We aim to understand the different factors influencing a person’s individual metabolome. These factors include intrinsic, non-modifiable features such as age, sex, and genetic variation as well as potentially modifiable features such as disease, medication, physical activity and nutrition. We utilize metabolomics and other omics data from big epidemiological cohorts to perform large-scale genome-wide and metabolome-wide association studies (GWAS/MWAS). Here, the metabolome can serve as an intermediate readout, connecting the genetic disposition of individuals with various diseases and risk phenotypes.

Investigate metabolic disruptions in neurodegenerative diseases.

Our computational neurobiology team is studying failures in multi-omics regulatory networks in neurological, neurodegenerative, and mental disorders. The focal omics level in our analyses is the metabolome that we use as intermediate readout for disease risk, state, stage in progression, and resilience. Using advanced computational approaches, we use this readout and interface it with genomic, transcriptomic, and proteomic markers to build multi-level frameworks that can be interrogated to identify functional hypotheses across all available molecular and regulatory layers.
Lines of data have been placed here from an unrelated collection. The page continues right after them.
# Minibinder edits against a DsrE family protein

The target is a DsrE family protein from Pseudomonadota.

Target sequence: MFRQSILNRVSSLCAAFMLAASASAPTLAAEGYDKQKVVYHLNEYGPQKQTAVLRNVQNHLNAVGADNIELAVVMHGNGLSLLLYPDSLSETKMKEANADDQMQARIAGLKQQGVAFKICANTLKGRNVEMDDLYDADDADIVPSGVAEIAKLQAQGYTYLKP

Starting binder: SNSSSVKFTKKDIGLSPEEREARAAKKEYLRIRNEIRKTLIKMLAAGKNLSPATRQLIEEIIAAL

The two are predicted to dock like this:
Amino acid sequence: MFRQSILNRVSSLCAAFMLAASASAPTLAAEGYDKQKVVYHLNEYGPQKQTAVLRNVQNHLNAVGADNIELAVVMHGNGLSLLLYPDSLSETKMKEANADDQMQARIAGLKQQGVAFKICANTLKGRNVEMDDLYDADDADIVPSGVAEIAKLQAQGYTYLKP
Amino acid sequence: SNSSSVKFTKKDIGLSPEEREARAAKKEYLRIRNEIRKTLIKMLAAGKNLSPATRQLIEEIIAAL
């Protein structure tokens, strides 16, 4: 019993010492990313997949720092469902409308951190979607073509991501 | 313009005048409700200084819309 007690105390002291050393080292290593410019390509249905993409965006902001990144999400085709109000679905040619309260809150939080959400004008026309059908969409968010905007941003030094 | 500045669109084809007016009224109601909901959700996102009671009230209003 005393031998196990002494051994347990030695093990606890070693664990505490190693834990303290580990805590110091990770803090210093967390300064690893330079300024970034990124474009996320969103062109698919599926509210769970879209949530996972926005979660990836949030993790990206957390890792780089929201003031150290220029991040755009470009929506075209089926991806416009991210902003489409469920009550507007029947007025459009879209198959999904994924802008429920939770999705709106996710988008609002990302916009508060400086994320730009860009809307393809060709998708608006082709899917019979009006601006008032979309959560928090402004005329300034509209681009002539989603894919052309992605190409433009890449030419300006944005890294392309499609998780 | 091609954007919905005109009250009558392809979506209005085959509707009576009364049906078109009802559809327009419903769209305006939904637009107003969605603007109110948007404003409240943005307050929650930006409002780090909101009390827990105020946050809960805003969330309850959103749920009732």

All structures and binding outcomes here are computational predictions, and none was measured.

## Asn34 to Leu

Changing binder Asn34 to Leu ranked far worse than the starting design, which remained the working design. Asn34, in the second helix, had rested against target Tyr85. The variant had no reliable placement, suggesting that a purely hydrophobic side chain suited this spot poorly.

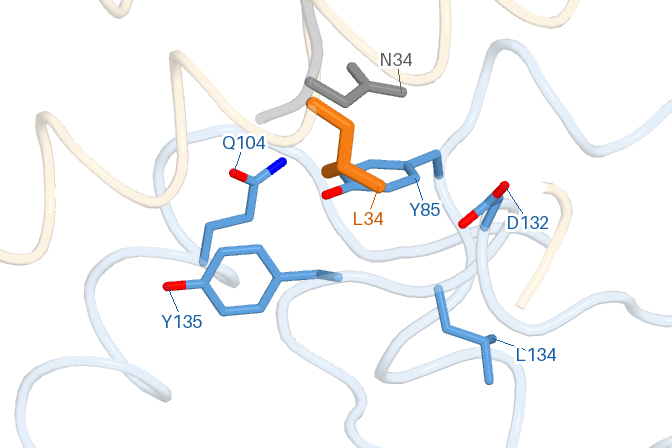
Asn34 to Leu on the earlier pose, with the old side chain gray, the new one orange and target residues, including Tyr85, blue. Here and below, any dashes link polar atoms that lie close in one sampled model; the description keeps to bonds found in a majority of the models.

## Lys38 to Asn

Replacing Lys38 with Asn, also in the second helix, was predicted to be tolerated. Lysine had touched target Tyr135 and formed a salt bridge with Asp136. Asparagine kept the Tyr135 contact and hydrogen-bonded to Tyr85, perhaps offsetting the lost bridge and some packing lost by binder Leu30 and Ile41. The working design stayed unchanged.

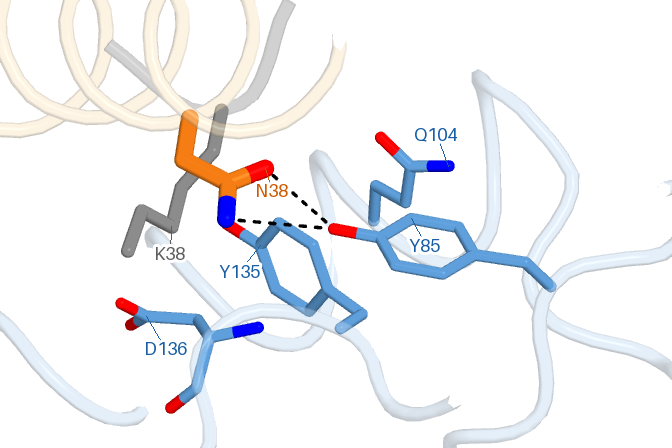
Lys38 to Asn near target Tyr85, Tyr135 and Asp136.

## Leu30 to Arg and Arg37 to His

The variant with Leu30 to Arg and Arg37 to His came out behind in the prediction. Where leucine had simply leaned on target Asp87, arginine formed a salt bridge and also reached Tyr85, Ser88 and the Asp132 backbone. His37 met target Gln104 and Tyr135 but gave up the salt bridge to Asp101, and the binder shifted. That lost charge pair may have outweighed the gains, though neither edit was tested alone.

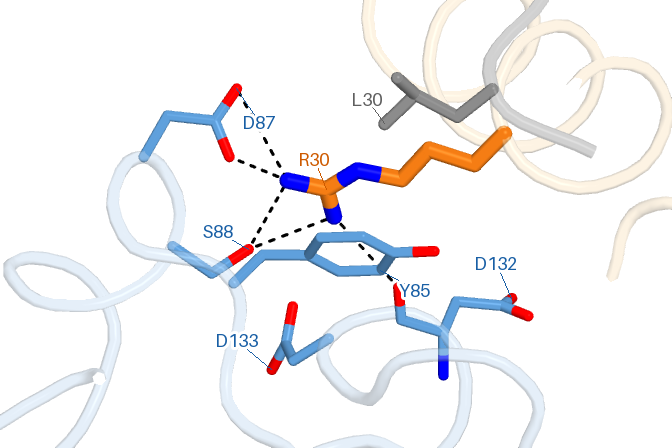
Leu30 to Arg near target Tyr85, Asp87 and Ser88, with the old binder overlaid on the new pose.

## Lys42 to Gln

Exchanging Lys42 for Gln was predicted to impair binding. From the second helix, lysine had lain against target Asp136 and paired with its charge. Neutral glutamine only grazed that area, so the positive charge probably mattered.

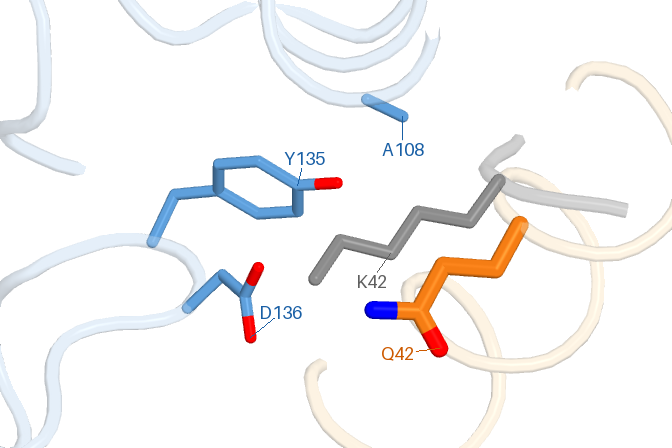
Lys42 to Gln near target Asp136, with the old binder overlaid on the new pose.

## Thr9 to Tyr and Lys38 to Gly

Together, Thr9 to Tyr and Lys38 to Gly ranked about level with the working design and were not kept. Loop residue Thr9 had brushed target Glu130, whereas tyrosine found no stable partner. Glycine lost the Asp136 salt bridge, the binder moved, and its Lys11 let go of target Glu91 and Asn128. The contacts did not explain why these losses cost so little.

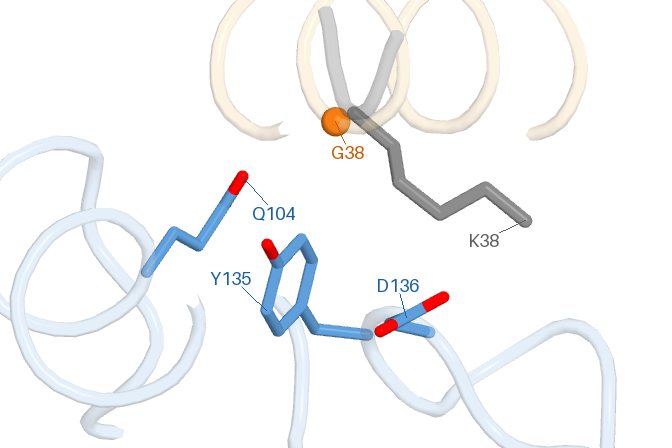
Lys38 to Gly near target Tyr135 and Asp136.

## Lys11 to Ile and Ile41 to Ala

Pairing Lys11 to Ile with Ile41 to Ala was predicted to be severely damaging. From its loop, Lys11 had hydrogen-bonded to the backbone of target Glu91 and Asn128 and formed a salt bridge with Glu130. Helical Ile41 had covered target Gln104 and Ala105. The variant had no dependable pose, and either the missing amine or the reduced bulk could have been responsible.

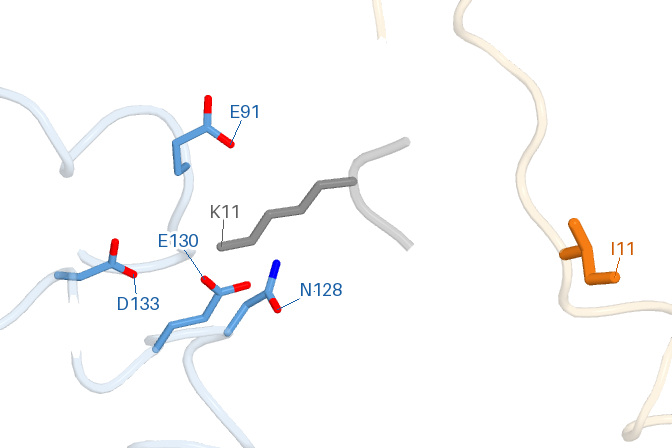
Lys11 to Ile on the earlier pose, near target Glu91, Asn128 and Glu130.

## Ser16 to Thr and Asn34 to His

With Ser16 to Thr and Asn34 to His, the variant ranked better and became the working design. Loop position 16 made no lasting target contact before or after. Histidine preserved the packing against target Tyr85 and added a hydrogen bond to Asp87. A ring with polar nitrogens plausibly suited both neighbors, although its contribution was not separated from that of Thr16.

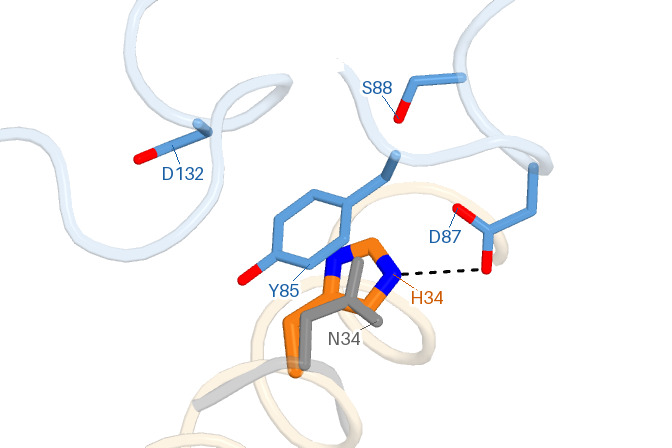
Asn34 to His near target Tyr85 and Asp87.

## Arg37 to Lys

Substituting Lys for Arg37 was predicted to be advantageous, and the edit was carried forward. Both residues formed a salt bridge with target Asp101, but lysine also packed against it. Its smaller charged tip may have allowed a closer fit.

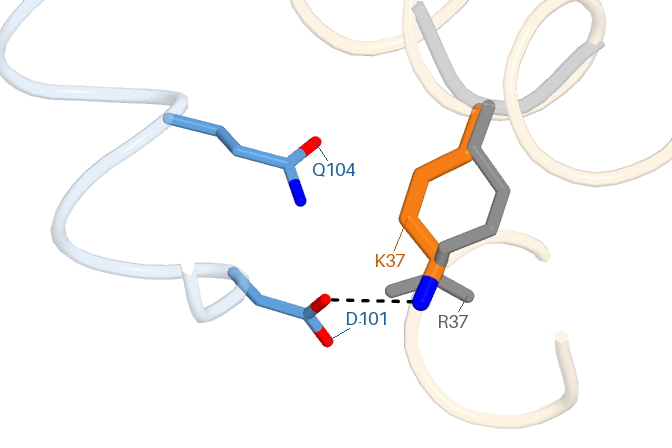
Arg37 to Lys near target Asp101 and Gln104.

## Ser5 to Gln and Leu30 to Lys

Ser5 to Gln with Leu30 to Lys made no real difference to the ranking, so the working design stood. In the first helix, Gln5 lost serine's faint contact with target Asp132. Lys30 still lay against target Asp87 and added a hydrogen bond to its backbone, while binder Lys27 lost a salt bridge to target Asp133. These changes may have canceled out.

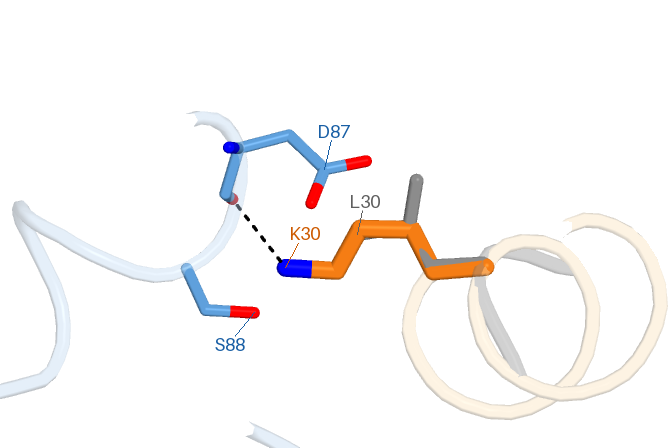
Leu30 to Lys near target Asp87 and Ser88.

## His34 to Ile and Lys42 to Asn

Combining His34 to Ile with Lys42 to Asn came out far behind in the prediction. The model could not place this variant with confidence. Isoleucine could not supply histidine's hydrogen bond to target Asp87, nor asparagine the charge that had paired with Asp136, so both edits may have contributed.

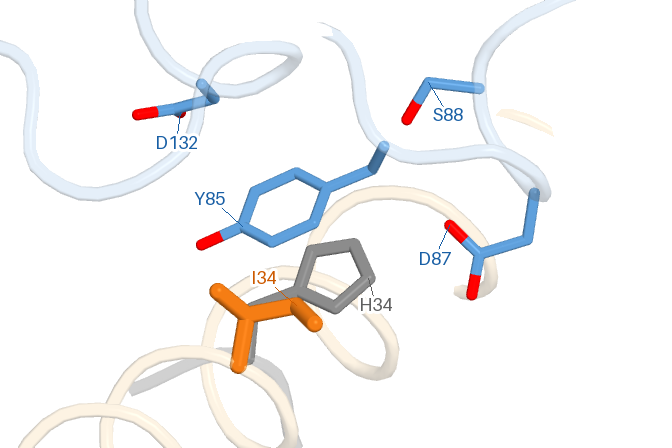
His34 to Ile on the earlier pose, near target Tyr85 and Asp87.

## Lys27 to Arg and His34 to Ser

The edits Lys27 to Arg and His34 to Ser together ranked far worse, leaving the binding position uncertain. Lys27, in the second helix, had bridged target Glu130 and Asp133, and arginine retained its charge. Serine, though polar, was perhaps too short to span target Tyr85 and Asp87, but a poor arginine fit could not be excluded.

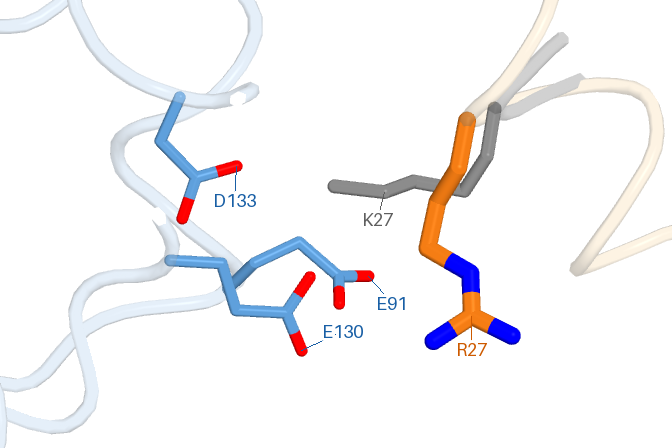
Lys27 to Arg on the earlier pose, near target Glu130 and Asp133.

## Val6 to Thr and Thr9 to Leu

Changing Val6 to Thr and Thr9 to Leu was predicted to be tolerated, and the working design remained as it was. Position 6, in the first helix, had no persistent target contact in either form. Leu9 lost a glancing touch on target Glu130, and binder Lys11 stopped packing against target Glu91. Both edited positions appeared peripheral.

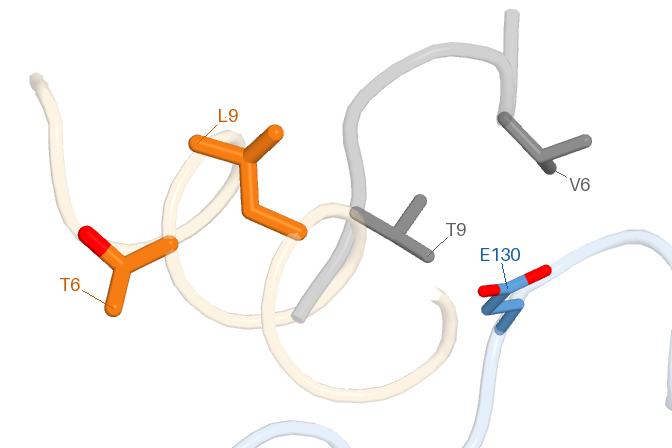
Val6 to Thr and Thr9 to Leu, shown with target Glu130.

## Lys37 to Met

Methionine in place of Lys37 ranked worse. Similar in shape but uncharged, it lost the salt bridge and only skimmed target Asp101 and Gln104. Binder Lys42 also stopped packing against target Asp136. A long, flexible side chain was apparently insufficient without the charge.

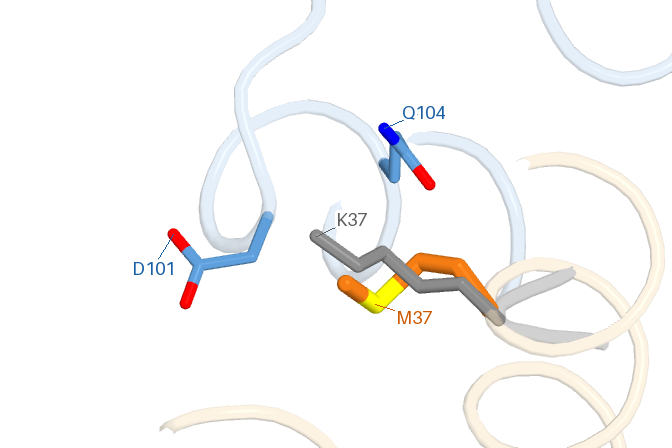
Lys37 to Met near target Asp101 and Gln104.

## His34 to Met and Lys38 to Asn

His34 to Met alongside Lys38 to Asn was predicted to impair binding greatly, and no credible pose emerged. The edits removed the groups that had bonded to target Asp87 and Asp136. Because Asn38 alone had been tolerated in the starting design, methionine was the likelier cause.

Our work is embedded in several international collaborations and consortium efforts funded by the National Institutes of Health. Our current research focus is on Alzheimer’s Disease (AD), where we are partners in the Alzheimer’s Disease Metabolomics Consortium (ADMC), the Accelerating Medicines Partnership – Alzheimer’s Disease (AMP-AD) and Molecular Mechanisms of the Vascular Etiology of Alzheimer’s Disease (M2OVE-AD) consortia, and Major Depressive Disorder (MDD) within the Mood Disorders Precision Medicine consortium (MDPMC).

 

Provide decision support for nephrologists to personalize treatment of chronic kidney disease based on metabolic networks.

Chronic kidney disease (CKD) is a common and complex disease. It is one of the leading causes of death worldwide and is characterized by varying disease progression patterns and multiple comorbidities.

Our CKDNapp team is part of the BMBF-funded e:Med junior consortium "CKDNapp - Chronic Kidney Disease Nephrologist's App" (www.ckdn.app).  The consortium is developing a clinical decision support software (CDSS) to assist the practicing nephrologist in personalized treatment of chronic kidney disease patients. Our CKDNapp will predict adverse medical events and disease progression, refine diagnosis of CKD staging, return transparent reasoning for all predictions and recommendations, offer in silicio modification of patient parameters by the physican, and will deliver comprehensive literature support. It will be made available as an easy-to-use software for smartphones, tablets and desktop computers.

CKD atlas: In addition to CKDNapp, we are looking to integrate multi-omics data to build a resource that can help biologically justify the results provided by CKDNapp. Indeed, CKDNapp uses machine learning methods to computationally model the complex CKD system and these models do not provide biological justification for the decisions they make. Further to the biological justification, CKD atlas will offer researchers the opportunity to gain new insights into metabolic profiling and pathophysiological mechanisms related to chronic kidney disease.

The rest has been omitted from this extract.